Récemment une série de 9 cas d’HTAP a été décrite avec le dasatinib par le réseau français HTAP. Le dasatinib est un inhibiteur des tyrosine kinases dont le chef de file est l’imatinib, actuellement indiqué dans le traitement de la leucémie myéloïde chronique (LMC). Les cas d’HTAP sont survenus principalement chez des femmes jeunes et contrairement aux anorexigènes, toutes les HTAP se sont déclarées en cours de traitement ( en moyenne après 34 mois de traitement). Au moment du diagnostic, les patients présentaient un tableau clinique et hémodynamique sévère nécessitant pour certains une prise en charge en unité de soins intensifs.
Surveiller un essoufflement inexpliqué.
« Il n’est pas question de suspendre ce traitement qui a montré son efficacité dans la prise en charge de la LMC. Les inhibiteurs de tyrosine kinases comme l’imatinib ont transformé le pronostic de cette maladie. Mais ce travail a permis d’alerter les médecins de la nécessité de surveiller l’essoufflement et l’échographie cardiaque des malades traités par dasatinib, et penser à éliminer l’HTAP en cas d’essoufflement inexpliqué. Cela a d’autant plus d’inétrêt que dans notre expérience, l’HTAP peut régresser au moins en partie à l’arrêt du dasatinib » remarque le Dr Montani. Les patients avaient tous reçu auparavant un inhibiteur de tyrosine kinase sans complication, ce qui suggère qu’il s’agit plus d’un effet lié à la molécule elle-même plutôt qu’à un effet classe.
Les interférons alpha et bêta sont également soupçonnés d’augmenter le risque d‘HTAP chez des patients à risque (notamment d’hypertension portopulmonaire chez des patients présentant une cirrhose associée à l’hépatite C et traité par interféron).
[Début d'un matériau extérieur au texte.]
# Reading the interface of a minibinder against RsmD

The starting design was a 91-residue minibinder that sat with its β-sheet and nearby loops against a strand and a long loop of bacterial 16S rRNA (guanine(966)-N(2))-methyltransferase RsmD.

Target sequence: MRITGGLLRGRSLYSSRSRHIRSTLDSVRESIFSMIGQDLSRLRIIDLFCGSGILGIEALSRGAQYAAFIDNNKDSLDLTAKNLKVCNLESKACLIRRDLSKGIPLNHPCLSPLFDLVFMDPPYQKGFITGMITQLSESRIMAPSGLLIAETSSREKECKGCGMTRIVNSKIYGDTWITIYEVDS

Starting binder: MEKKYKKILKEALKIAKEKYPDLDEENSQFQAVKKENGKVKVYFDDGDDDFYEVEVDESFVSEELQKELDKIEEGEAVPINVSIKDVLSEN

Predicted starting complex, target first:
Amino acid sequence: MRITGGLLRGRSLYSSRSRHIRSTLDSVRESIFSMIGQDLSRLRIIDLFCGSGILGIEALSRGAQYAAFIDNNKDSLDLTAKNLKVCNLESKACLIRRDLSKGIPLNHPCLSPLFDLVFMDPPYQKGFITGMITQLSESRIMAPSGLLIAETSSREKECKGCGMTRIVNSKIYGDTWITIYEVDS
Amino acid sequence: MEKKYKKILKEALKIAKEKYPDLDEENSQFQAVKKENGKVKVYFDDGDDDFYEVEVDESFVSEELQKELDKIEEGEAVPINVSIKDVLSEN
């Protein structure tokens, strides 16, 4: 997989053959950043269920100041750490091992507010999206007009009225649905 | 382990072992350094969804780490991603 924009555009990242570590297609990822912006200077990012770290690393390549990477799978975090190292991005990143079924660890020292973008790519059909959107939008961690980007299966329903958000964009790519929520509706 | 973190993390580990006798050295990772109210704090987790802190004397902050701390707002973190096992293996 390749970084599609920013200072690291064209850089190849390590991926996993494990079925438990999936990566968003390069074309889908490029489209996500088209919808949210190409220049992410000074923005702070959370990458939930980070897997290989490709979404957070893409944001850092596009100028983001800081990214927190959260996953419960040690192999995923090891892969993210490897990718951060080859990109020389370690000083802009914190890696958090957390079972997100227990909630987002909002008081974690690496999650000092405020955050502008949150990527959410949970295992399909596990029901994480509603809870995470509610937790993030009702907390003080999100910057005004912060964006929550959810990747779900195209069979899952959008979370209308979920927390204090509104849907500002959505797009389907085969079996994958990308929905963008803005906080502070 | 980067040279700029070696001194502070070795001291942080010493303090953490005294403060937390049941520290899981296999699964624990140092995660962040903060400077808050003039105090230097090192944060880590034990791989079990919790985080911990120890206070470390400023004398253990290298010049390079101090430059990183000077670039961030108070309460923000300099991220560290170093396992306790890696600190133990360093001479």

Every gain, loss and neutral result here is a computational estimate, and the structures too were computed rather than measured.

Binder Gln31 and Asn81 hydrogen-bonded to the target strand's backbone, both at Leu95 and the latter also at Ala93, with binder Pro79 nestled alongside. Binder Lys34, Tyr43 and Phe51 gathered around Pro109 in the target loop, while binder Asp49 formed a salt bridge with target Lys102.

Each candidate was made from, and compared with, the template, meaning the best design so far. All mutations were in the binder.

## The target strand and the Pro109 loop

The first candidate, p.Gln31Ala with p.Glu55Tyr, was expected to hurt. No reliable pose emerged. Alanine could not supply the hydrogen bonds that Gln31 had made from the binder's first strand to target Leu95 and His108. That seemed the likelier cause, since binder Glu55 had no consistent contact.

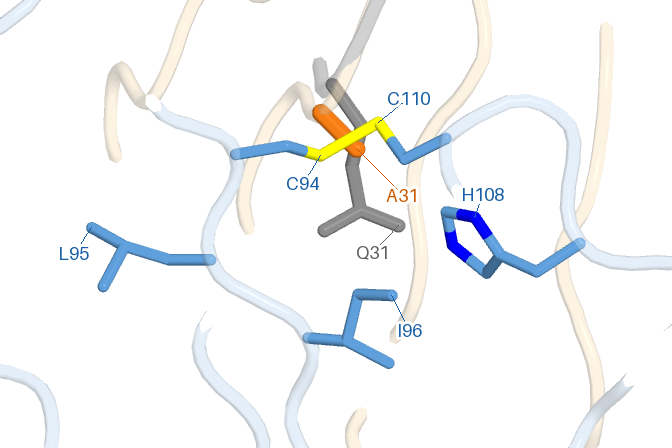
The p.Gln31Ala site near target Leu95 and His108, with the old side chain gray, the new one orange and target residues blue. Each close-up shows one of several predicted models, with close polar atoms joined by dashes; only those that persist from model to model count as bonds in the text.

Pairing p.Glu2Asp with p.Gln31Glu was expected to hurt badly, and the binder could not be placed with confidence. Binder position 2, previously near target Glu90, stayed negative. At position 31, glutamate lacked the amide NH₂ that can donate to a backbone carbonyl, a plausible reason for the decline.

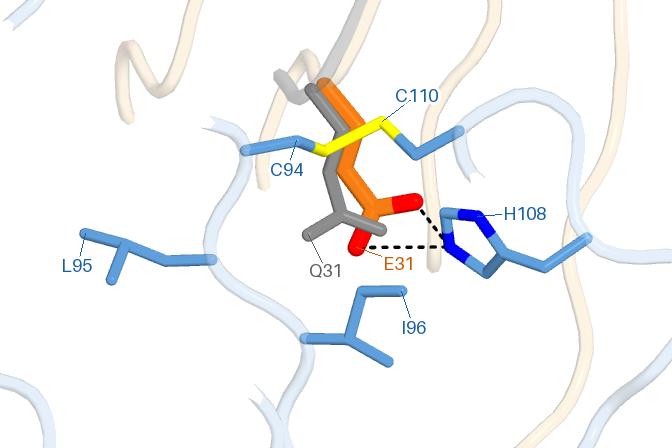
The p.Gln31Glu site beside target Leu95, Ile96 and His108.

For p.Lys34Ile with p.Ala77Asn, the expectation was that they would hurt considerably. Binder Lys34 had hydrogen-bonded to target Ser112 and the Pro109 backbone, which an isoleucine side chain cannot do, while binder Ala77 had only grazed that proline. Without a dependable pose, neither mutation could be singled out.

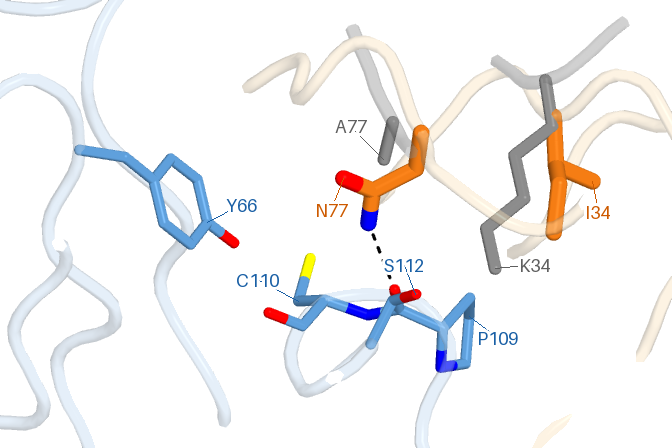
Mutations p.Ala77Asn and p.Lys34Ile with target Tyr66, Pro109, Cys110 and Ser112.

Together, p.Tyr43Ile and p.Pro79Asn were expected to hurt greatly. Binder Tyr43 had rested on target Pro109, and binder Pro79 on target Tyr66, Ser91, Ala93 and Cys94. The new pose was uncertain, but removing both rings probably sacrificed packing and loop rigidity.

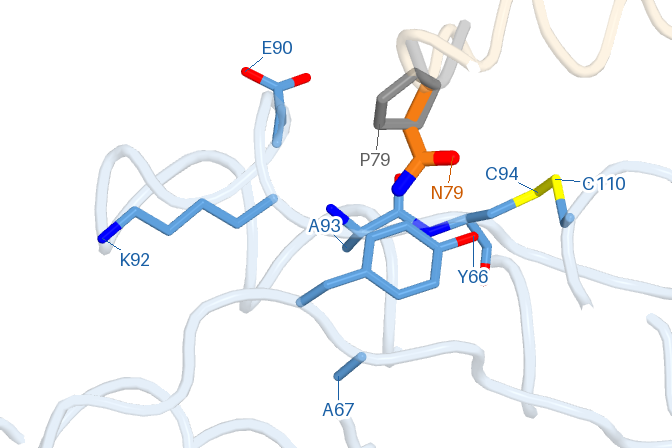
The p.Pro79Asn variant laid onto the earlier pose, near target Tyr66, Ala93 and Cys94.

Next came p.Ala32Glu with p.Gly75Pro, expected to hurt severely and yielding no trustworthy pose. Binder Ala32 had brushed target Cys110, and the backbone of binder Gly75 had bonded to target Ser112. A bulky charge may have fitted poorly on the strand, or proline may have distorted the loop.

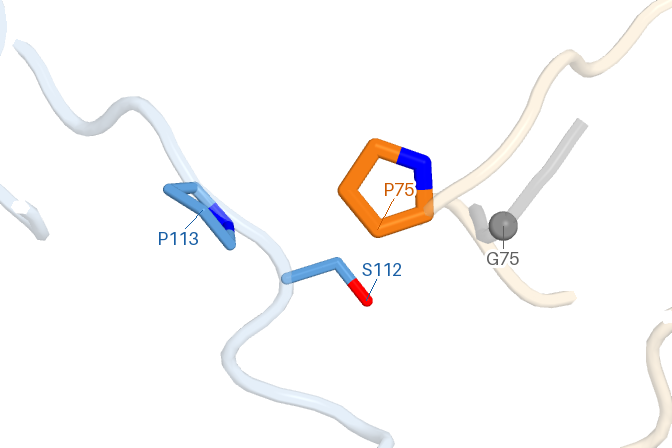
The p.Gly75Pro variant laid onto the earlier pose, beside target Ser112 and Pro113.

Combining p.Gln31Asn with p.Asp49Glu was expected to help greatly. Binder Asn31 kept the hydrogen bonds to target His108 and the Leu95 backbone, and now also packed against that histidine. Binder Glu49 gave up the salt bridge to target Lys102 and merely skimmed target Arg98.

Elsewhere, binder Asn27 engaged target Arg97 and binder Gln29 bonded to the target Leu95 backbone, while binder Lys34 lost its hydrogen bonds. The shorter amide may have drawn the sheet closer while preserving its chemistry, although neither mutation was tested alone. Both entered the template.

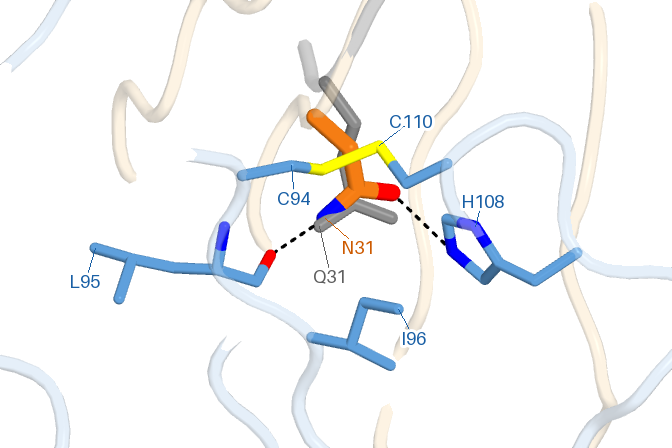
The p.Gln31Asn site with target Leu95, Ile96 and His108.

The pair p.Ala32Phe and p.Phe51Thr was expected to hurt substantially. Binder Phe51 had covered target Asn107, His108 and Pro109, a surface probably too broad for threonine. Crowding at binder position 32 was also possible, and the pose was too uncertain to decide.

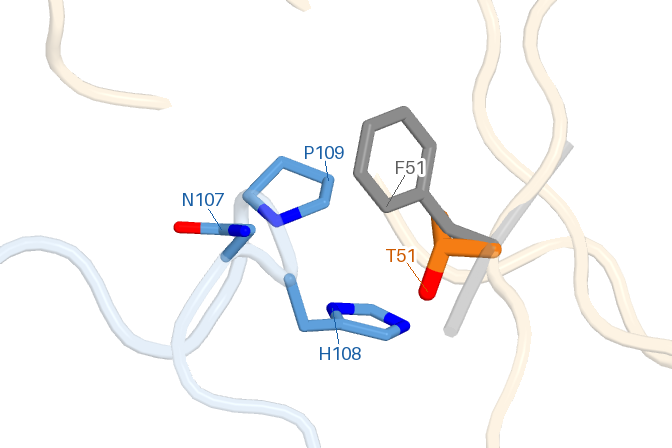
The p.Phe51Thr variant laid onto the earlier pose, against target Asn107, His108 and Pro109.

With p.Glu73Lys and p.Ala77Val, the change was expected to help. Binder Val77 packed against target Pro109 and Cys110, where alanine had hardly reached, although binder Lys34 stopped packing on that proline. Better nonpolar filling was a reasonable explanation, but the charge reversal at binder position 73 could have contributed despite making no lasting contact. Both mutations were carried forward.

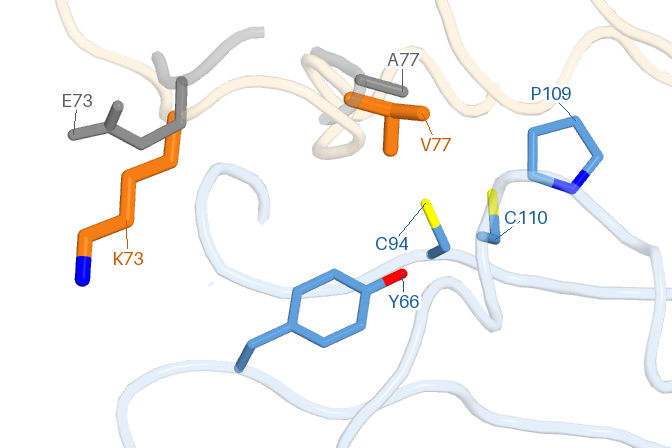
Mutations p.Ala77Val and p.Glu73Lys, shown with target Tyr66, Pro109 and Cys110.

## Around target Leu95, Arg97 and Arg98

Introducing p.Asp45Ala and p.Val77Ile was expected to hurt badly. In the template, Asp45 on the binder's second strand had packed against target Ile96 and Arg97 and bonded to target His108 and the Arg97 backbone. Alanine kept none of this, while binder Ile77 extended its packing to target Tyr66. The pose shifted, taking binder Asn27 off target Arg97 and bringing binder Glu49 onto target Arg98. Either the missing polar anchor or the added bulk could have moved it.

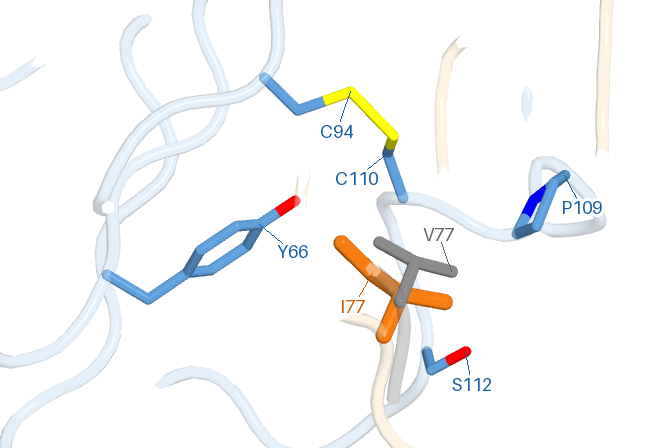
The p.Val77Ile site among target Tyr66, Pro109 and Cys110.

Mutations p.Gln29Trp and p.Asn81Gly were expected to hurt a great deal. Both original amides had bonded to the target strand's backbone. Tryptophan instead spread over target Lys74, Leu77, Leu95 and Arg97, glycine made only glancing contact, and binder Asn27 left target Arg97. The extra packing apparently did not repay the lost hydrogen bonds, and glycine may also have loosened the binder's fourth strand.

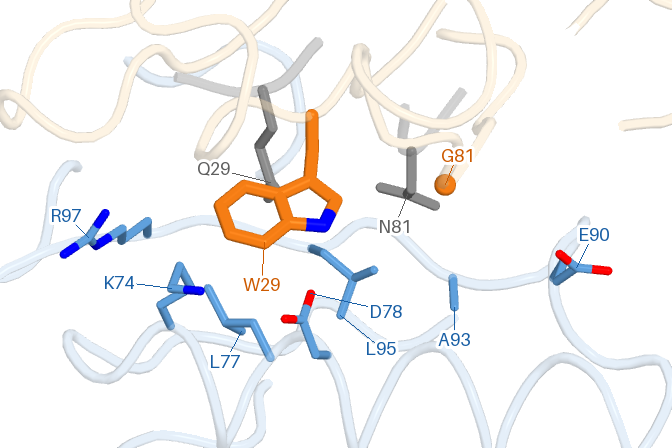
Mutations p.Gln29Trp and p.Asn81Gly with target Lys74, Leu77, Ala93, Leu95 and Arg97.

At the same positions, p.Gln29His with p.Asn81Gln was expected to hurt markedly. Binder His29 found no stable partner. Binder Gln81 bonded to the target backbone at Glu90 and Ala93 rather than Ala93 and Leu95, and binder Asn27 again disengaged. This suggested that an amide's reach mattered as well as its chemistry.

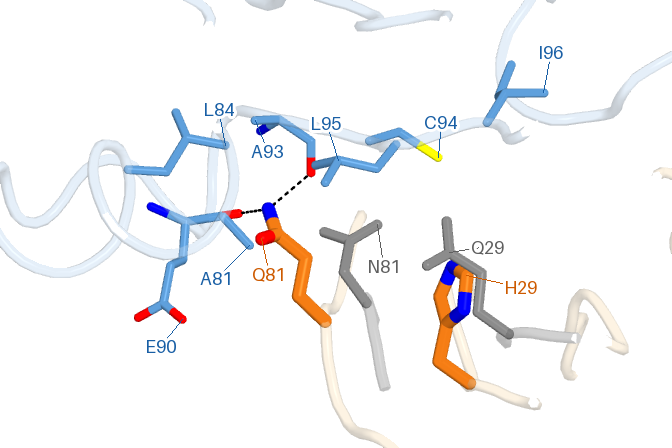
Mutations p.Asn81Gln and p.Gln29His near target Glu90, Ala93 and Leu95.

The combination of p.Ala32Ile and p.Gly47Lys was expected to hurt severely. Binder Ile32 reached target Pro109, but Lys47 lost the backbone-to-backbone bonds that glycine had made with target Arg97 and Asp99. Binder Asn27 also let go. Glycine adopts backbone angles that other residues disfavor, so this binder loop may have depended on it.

Trois cas sont également répertoriés avec un traitement par l’interféron bêta chez des patients atteints de sclérose en plaques.
Comprendre aussi.
« Le projet est destiné à créer un réseau de pharmacoviligance national pour créer une veille sanitaire au sein du réseau français de l’HTAP. Compte tenu du faible nombre de cas, il est toujours difficile de faire le lien entre un médicament et la découverte d’une HTAP. Ce réseau devrait permettre de détecter précocement des signaux faibles de pharmacovigilance et d’identifier précocement des médicaments à risque d’HTAP. Ce projet permettra aussi de développer la recherche sur les mécanismes des HTAP induites par les médicaments, au sein du laboratoire de recherche INSERM U999 Hypertension Artérielle Pulmonaire: Physiopathologie et Innovation thérapeutique » conclut David Montani.